There are a number of blogs and articles that explain strategies that resident birds (like chickadees) have for staying warm during the cold season (feathers, food, shelter, etc.), but for most birds, survival means leaving town.
You'll find a few of the popular winter destinations for migratory songbirds from the United States listed below with a few highlighted species. Feel free to comment and add more!
Northern United States (lower 48)
Northern shrike migrates from summer range in Alaska/Canada to the winter range in the northern United States (lower 48). This photo Northern Shrike (Lanius excubitor) is copyright (c) 2013 Larry McGahey and made available under a CC BY-NC-ND 2.0 license.
Southern United States
Winter range of the ruby-crowned kinglet includes the southern United States and Central America. This photo is courtesy of Peter Pearsall, USFWS.
The winter range of yellow-rumped warblers includes the southern United States and Central America. This photo is courtesy of Peter Pearsall, USFWS.
Wilson's warbler spends the winter in Central America from the western United States and Canada. This photo is courtesy of Lisa Hupp, USFWS.
Common yellowthroat migrates from Canada and United States to its winter range in Central America. This photo is courtesy of Bill Thompson, USFWS.
Scarlet tanagers fly across the Gulf of Mexico from their breeding grounds in eastern North America to wintering grounds in South America. This photo Scarlet Tanager is copyright (c) 2013 Matt Stratmoen and made available under a CC BY-NC-ND 2.0 license.
Black-throated green warblers migrate to the Caribbean and parts of Central America for the winter. This photo Black-throated Green Warbler is copyright (c) 2013 Matt Stratmoen and made available under a CC BY-NC-ND 2.0 license.
No matter where these birds travel to for winter, we want to make sure they have a healthy home when they get there. One way we accomplish this is through our Neotropical Migratory Bird Conservation Act (NMBCA, or neotrop) grant program. Neotropical birds spend part of the year in the U.S. and Canada, and spend the winter in more southern climes (“neo” means “new”, as in New World, or the Americas).
These grants support projects to conserve migratory bird habitat and educate in local communities in Latin America and the Caribbean (as well as the U.S. and Canada). For number nerds, that’s over $50 million in grants, for nearly 500 projects, with partners in 36 countries!

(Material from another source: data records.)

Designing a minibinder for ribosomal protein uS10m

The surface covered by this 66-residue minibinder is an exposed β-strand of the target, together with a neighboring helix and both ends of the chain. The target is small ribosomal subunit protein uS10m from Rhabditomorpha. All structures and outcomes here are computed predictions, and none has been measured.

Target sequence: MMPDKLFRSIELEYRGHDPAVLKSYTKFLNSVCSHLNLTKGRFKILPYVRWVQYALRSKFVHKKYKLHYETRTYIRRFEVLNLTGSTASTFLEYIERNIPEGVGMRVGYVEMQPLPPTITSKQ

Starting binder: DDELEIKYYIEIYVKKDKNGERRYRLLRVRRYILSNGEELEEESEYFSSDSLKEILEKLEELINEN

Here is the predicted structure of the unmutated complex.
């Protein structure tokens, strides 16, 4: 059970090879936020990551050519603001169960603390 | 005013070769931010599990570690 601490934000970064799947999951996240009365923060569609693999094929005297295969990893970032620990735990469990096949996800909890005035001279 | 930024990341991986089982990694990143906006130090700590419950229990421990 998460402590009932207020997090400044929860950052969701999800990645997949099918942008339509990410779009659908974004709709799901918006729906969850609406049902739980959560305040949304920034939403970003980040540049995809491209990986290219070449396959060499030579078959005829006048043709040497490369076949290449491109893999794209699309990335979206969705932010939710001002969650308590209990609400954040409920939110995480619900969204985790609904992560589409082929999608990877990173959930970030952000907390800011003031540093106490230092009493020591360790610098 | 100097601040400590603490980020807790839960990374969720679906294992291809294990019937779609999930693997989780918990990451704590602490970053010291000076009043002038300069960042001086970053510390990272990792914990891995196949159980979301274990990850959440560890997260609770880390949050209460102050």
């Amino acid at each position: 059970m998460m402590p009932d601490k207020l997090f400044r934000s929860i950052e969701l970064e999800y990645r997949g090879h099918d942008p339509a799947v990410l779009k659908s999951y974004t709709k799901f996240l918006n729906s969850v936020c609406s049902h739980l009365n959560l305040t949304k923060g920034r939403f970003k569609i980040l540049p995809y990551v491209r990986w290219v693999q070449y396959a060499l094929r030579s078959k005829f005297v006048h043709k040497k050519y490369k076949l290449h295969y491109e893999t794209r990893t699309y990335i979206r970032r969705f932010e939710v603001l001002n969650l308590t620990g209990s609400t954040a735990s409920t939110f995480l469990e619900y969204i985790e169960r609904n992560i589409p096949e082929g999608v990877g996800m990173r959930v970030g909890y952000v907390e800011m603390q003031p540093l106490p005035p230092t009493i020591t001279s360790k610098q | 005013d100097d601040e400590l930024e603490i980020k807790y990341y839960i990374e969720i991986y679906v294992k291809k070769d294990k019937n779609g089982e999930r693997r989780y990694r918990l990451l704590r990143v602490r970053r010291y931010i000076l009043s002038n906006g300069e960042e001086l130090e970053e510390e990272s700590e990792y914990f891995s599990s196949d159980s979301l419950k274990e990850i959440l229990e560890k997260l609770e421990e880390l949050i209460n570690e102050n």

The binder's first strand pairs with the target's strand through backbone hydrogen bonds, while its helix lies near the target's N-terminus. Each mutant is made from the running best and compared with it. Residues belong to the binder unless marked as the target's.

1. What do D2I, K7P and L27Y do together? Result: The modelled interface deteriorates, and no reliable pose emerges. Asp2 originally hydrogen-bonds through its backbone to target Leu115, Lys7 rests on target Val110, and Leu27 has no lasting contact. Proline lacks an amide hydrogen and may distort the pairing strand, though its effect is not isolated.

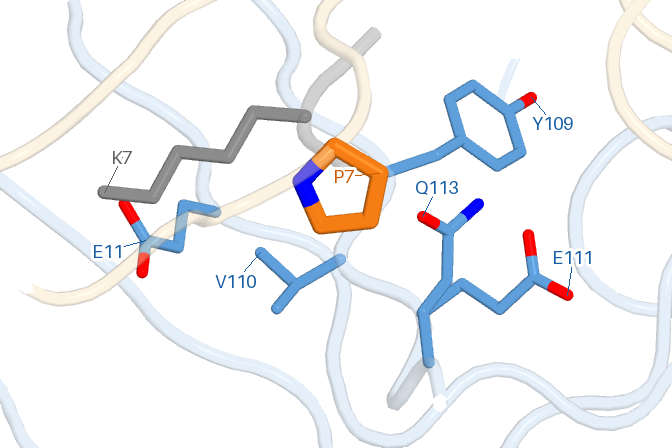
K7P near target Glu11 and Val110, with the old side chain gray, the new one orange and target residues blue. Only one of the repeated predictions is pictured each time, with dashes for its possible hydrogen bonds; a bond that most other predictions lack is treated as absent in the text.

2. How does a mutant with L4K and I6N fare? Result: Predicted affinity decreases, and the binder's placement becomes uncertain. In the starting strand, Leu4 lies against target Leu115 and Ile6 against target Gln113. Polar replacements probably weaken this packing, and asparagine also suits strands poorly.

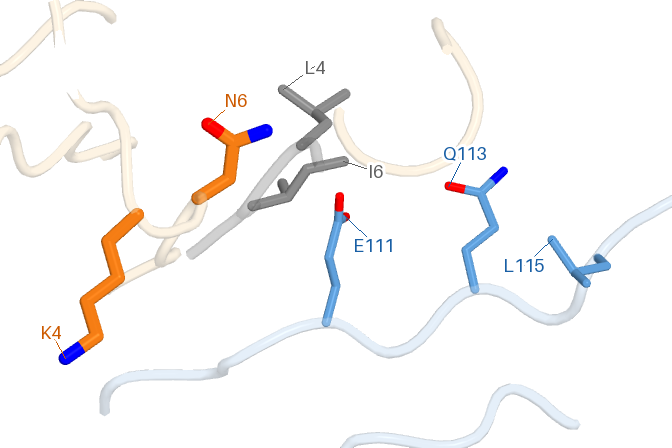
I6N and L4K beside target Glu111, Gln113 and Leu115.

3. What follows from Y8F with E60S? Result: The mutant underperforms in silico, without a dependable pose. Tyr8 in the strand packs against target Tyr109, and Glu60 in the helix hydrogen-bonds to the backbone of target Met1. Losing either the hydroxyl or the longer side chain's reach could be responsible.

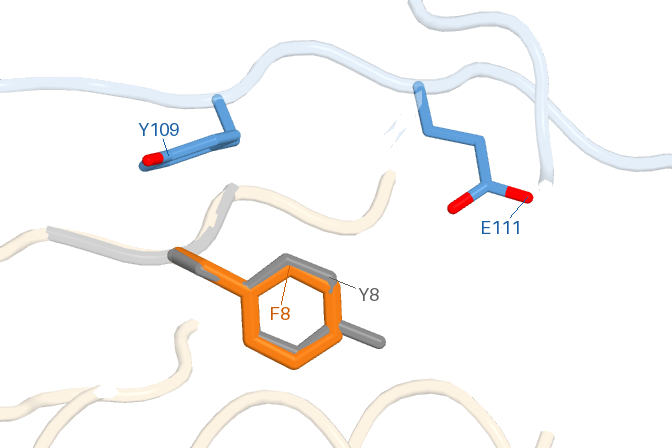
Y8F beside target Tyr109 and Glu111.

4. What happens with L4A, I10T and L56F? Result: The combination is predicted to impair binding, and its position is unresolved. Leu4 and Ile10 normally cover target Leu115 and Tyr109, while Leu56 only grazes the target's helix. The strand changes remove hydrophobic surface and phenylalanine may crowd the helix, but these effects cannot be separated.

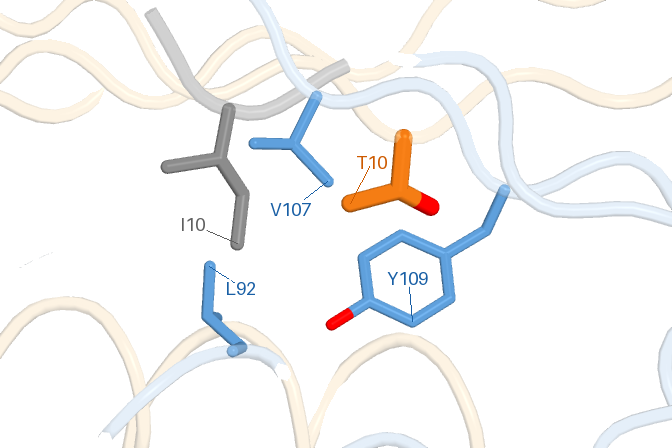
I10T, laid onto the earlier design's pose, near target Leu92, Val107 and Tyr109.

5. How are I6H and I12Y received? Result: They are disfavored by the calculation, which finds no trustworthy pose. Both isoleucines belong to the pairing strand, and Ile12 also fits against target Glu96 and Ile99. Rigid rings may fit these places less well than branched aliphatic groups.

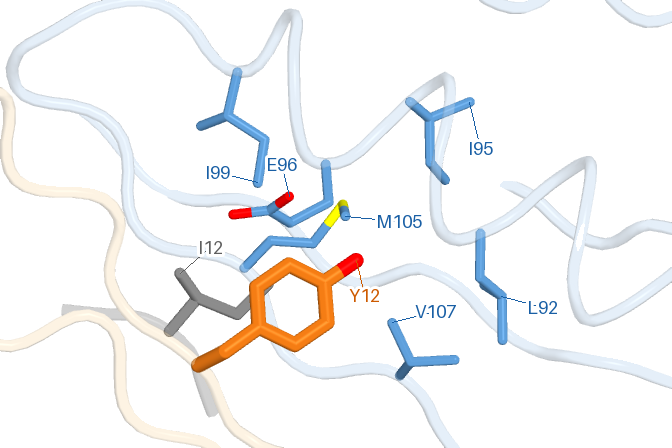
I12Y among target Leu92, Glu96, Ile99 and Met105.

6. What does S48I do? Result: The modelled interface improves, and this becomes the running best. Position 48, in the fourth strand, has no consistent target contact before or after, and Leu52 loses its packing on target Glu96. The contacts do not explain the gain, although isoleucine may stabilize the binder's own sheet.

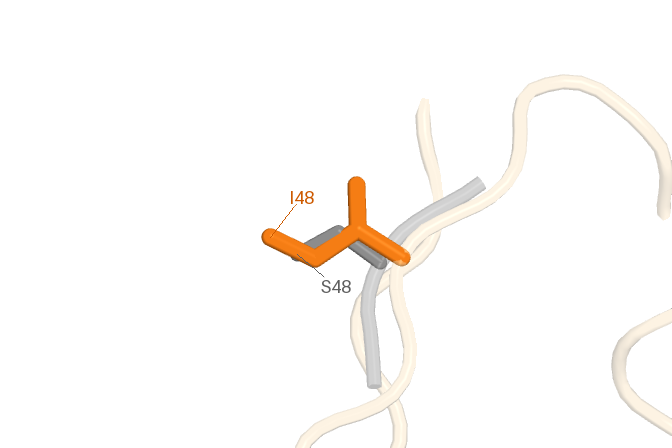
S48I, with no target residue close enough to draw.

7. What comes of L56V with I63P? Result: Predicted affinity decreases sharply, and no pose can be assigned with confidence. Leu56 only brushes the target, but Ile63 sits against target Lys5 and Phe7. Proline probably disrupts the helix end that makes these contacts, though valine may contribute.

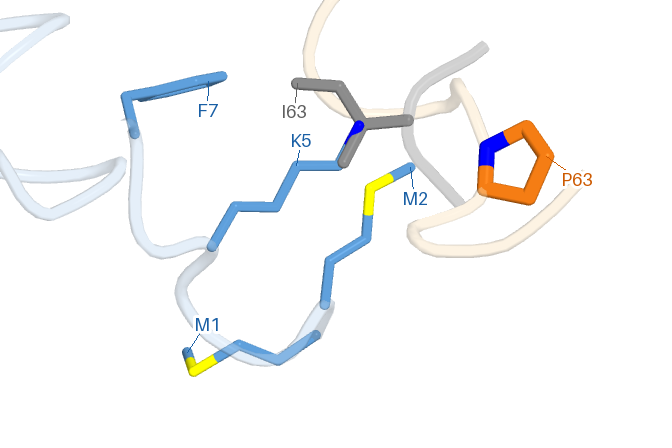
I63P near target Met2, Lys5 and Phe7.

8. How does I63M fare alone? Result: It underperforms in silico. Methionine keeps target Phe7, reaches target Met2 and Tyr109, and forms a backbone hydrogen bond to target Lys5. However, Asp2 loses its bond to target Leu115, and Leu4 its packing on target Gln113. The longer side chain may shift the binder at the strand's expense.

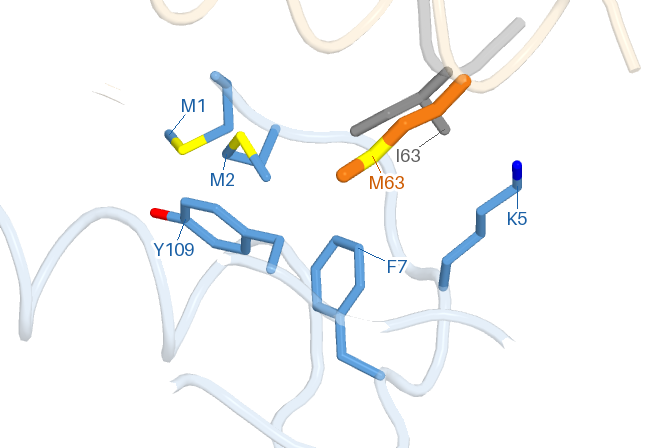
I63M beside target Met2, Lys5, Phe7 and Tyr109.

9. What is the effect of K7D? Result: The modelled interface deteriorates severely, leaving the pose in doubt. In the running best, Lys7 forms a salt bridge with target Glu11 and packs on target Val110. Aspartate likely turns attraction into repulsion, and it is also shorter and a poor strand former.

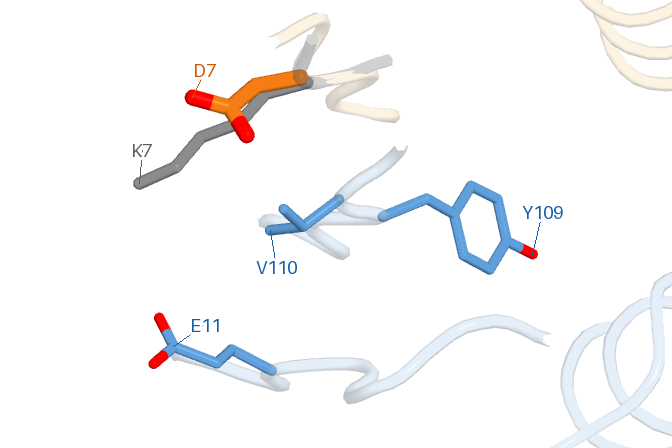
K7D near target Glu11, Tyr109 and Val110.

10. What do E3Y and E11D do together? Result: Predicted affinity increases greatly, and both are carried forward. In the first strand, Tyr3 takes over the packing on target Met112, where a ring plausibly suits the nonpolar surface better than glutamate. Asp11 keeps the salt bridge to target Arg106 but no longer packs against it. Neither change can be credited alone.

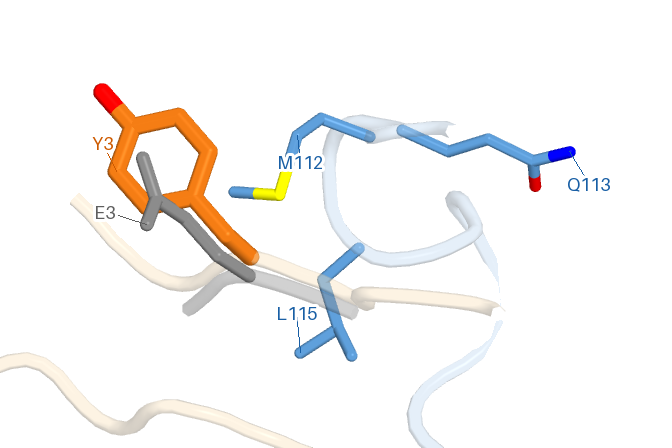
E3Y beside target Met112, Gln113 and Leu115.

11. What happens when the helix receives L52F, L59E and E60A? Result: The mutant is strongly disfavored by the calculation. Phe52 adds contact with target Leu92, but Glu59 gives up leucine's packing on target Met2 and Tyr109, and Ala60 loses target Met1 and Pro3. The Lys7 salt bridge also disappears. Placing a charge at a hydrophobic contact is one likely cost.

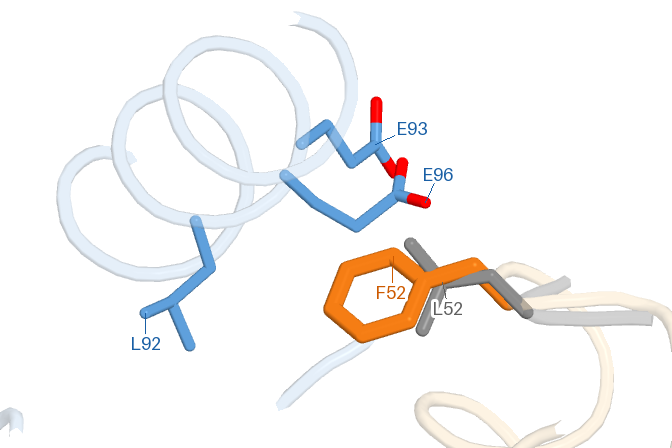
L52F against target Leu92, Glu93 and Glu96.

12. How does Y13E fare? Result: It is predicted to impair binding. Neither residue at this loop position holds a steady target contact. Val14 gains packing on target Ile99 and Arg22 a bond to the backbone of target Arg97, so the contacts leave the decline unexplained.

If you can’t make it to Latin America, not to worry. There are bird festivals across the United States that highlight wintering birds at local National Wildlife Refuges.
This year marks the Centennial of the first Migratory Bird Treaty, and you can expect many celebratory events in 2016.
SO even if you aren’t taking a tropical vacation this winter, you may take some comfort in knowing that some of your favorite summer birds are doing it for you.